On October 21, 2016, Mexico's Ministry of Finance and Public Credit1 (“SHCP” for its acronym in Spanish) published its interpretation of a provision under the Anti-Laundering Law2 that adds outsourcing to the list of activities that must be disclosed and reported to the government.
Specifically, section XI, subsection b) of Article 17 of the Anti-Laundering Law establishes that providing independent administration and financial management services to a client outside of an employment relationship shall be considered an activity that must be disclosed. In the recently published interpretation, the SHCP specified that contractors under Article 15-A of the Federal Labor Law are covered under the Anti-Laundering Law’s provision and are, therefore, subject to these disclosure obligations.
The concern is that a company’s voluntary compliance with the obligations contained in the Anti-Laundering Law could be deemed an acknowledgement of outsourcing, which might not be the case for the company.
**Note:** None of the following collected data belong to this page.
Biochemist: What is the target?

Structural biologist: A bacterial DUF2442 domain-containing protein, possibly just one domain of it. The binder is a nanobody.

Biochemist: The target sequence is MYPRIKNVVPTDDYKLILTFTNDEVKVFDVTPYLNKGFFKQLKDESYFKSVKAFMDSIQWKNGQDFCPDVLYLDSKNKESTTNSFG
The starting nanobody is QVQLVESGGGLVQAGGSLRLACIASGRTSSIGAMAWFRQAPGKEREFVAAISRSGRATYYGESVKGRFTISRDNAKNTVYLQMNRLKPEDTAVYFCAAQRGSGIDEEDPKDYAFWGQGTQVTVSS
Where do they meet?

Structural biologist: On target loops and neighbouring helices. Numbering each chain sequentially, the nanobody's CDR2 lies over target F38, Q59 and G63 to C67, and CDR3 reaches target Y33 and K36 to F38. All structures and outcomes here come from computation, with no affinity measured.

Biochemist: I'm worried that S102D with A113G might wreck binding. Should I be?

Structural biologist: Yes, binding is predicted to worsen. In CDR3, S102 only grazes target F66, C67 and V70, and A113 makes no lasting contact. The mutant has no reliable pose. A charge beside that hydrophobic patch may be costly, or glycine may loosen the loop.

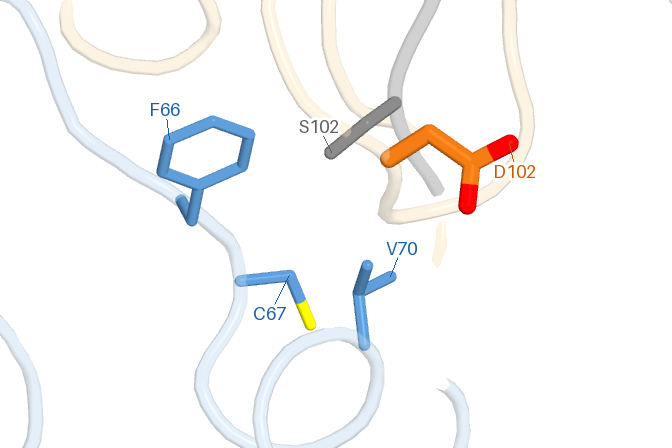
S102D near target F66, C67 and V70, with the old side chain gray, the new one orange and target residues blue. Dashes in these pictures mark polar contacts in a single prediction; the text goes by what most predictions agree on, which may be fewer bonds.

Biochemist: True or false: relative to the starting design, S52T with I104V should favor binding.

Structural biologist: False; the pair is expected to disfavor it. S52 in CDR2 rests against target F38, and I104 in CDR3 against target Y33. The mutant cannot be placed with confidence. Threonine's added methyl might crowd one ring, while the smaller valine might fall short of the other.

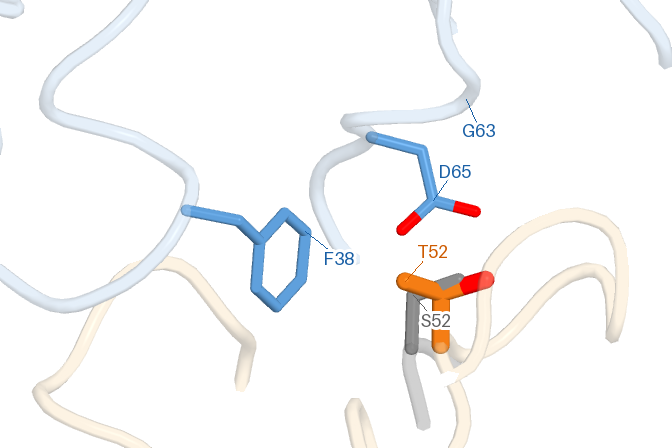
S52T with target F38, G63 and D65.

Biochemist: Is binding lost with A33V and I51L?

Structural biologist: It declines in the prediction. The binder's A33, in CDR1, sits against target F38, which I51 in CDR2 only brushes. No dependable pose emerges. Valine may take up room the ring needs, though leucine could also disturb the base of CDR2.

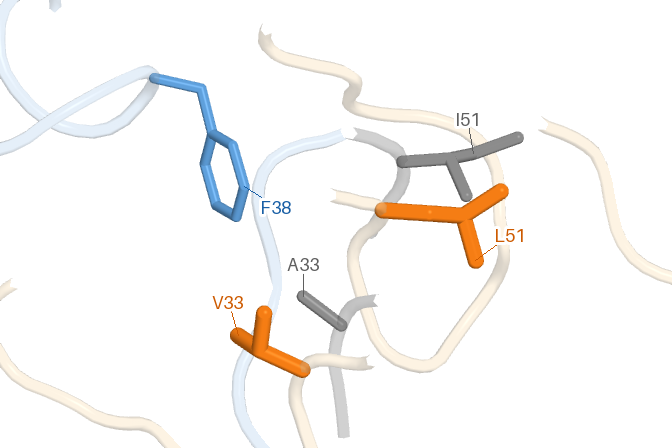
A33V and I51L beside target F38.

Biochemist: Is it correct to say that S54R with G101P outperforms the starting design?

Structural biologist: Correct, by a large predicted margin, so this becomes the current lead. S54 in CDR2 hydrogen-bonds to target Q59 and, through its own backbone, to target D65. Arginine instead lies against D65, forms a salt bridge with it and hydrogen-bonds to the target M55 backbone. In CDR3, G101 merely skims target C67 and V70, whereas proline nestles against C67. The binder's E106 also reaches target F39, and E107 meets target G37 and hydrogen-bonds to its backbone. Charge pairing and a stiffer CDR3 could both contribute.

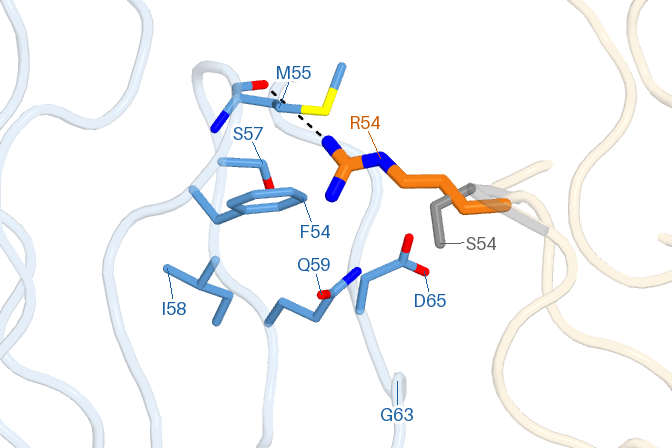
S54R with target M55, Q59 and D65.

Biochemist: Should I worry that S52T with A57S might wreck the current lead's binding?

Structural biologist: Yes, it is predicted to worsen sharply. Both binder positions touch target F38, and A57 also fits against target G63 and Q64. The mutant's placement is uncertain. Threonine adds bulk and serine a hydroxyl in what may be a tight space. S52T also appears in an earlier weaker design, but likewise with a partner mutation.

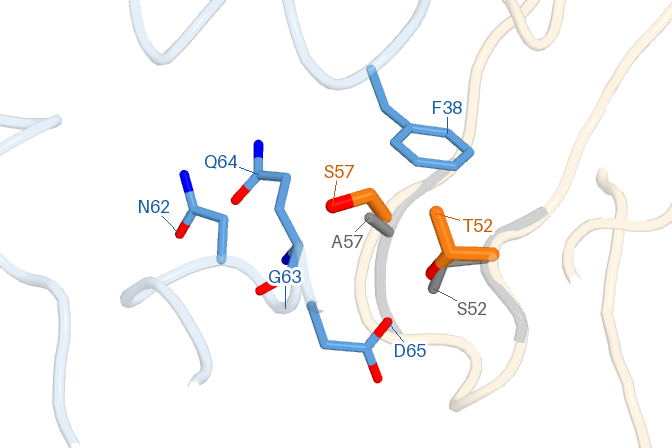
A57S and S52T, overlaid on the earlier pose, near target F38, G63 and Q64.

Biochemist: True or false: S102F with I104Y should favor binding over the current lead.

Whether a company is engaging in outsourcing of services requires a fact-specific analysis and legal determination. A company’s inadvertent acknowledgement of engaging in outsourcing could be used as evidence against the company in subsequent litigation.
It is recommended that, before filing any disclosures pursuant to this Anti-Laundering Law requirement, companies verify whether their existing relationship with a contractor would, in fact, be deemed as engaging in outsourcing activities, as defined under the Federal Labor Law.